Après le coup d’Etat destituant Batista en décembre 1958, Castro envoya Ernesto Guevara dans la vieille forteresse coloniale de la Cabaña à la Havane.
Là, en tant que responsable de la Cabaña, le « Che » exécuta et fit exécuter, pendant plusieurs mois, froidement d’une balle dans la tête (à la « sauce » Soviétique) de nombreux « ennemis de classe » : anciens policiers, militaires, journalistes, commerçants, etc.

Ernesto Guevara possédait « l’art » de TUER, qu’il avait acquis durant la guérilla dans la Sierra Maestra entre 1955 et 1958.

La vie humaine lui était indifférente. Car il est également responsable (avec ou sans jugements, de toutes manières, truqués et expéditifs, façon procès de Moscou sous Staline) d’avoir fait passer au peloton d’exécutions, des DIZAINES de Cubains innocents.

D’ailleurs, on connaît très bien la fumeuse phrase que le « Che » vociféra à la tribune de la XIXème Assemblée Générale de l’O.N.U. à New York le 11 décembre 1964, s’autorisant au nom de la révolution Cubaine à : FUSILLER (page 59) :

« Oui, nous avons fusillé ; nous fusillons, et nous continuerons de fusiller tant qu’il le faudra ».

Cela a au moins le mérite d’être on ne peut plus clair, sur ce qu’était sa REELLE personnalité.
En effet, son credo était : la guérilla, la dictature ; il considérait la démocratie et les élections comme de la perte de temps et d’énergie.

Il existe une étrange et inquiétante « mode » de nos jours dans nos pays démocratiques, et notamment en France, qui consiste à acheter et/ou à porter des T-shirts et autres babioles à l’effigie du « Che ».
Le fait qu’il ait été un CRIMINEL notoire toute sa vie, devrait donner à réfléchir… à ses « fans ».

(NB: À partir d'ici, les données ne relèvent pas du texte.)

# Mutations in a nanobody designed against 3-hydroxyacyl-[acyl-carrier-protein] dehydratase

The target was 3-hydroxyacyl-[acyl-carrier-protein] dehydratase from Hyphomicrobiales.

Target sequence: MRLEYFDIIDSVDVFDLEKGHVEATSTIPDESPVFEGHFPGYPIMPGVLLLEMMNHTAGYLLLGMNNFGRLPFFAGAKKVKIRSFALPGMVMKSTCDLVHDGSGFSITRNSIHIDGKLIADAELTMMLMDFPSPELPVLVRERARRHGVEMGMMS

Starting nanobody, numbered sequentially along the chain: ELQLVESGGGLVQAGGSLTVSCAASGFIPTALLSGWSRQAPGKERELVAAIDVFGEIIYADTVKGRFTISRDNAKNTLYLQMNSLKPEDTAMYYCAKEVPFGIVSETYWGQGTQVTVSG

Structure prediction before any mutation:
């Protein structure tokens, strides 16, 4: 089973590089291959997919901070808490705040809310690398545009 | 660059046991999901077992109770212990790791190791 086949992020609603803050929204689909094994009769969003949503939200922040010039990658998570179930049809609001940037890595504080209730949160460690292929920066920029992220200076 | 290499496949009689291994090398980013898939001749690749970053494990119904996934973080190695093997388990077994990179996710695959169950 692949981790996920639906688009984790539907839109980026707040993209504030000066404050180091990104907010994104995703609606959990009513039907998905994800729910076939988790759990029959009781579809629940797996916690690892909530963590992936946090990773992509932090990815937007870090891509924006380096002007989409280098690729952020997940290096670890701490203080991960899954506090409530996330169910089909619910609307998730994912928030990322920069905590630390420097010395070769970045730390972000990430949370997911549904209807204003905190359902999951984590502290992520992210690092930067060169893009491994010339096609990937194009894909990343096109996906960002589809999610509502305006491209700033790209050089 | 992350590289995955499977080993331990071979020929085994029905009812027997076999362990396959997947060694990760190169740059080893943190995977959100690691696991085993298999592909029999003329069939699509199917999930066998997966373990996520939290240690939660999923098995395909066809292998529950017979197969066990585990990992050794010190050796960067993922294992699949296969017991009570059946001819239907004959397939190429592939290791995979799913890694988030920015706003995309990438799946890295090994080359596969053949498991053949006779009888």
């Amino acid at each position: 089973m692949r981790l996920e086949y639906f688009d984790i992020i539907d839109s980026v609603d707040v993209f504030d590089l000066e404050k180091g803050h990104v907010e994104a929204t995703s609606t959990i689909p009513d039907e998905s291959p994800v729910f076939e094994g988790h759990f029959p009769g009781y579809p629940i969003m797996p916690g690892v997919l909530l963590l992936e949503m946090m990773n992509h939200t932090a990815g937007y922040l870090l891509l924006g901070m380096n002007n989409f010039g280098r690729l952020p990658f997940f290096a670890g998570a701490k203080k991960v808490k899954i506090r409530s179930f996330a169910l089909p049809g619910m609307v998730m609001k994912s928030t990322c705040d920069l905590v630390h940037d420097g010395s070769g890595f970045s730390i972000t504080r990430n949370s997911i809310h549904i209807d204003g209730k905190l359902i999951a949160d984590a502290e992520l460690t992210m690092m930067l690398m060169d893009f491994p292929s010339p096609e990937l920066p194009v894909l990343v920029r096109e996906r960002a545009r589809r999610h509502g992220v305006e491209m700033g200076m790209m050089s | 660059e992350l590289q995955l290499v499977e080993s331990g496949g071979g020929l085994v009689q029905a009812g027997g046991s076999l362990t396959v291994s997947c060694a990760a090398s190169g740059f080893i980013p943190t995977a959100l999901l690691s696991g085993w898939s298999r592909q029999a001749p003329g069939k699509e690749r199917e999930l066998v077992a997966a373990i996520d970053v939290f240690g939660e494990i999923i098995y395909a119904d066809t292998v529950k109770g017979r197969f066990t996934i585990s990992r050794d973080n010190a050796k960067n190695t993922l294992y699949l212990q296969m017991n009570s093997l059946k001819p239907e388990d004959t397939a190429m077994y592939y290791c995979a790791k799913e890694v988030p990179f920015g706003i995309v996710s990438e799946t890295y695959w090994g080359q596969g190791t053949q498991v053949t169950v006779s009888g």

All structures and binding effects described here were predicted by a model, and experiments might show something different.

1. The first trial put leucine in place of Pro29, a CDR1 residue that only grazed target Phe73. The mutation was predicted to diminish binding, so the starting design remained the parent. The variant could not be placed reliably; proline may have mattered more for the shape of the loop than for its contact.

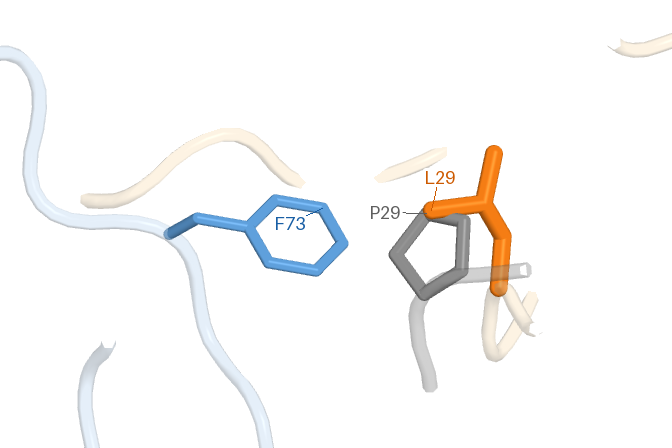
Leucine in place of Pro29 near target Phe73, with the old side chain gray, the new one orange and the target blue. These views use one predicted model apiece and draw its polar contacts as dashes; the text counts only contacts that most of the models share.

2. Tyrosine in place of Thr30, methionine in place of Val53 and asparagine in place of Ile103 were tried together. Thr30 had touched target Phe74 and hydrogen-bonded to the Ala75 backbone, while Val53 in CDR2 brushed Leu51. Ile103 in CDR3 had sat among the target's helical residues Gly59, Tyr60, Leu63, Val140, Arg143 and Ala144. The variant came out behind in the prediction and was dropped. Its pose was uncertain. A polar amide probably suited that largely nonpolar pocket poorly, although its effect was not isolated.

Confer également d’autres ouvrages aussi passionnants sur le même thème :
– Jacobo Machover La face cachée du Che ;
– Jacobo Machover Raul et Fidel : La tyrannie des frères ennemis ;
– Jacobo Machover Cuba : mémoires d’un naufrage ;
– Jacobo Machover Cuba : l’aveuglement coupable: Les compagnons de la barbarie.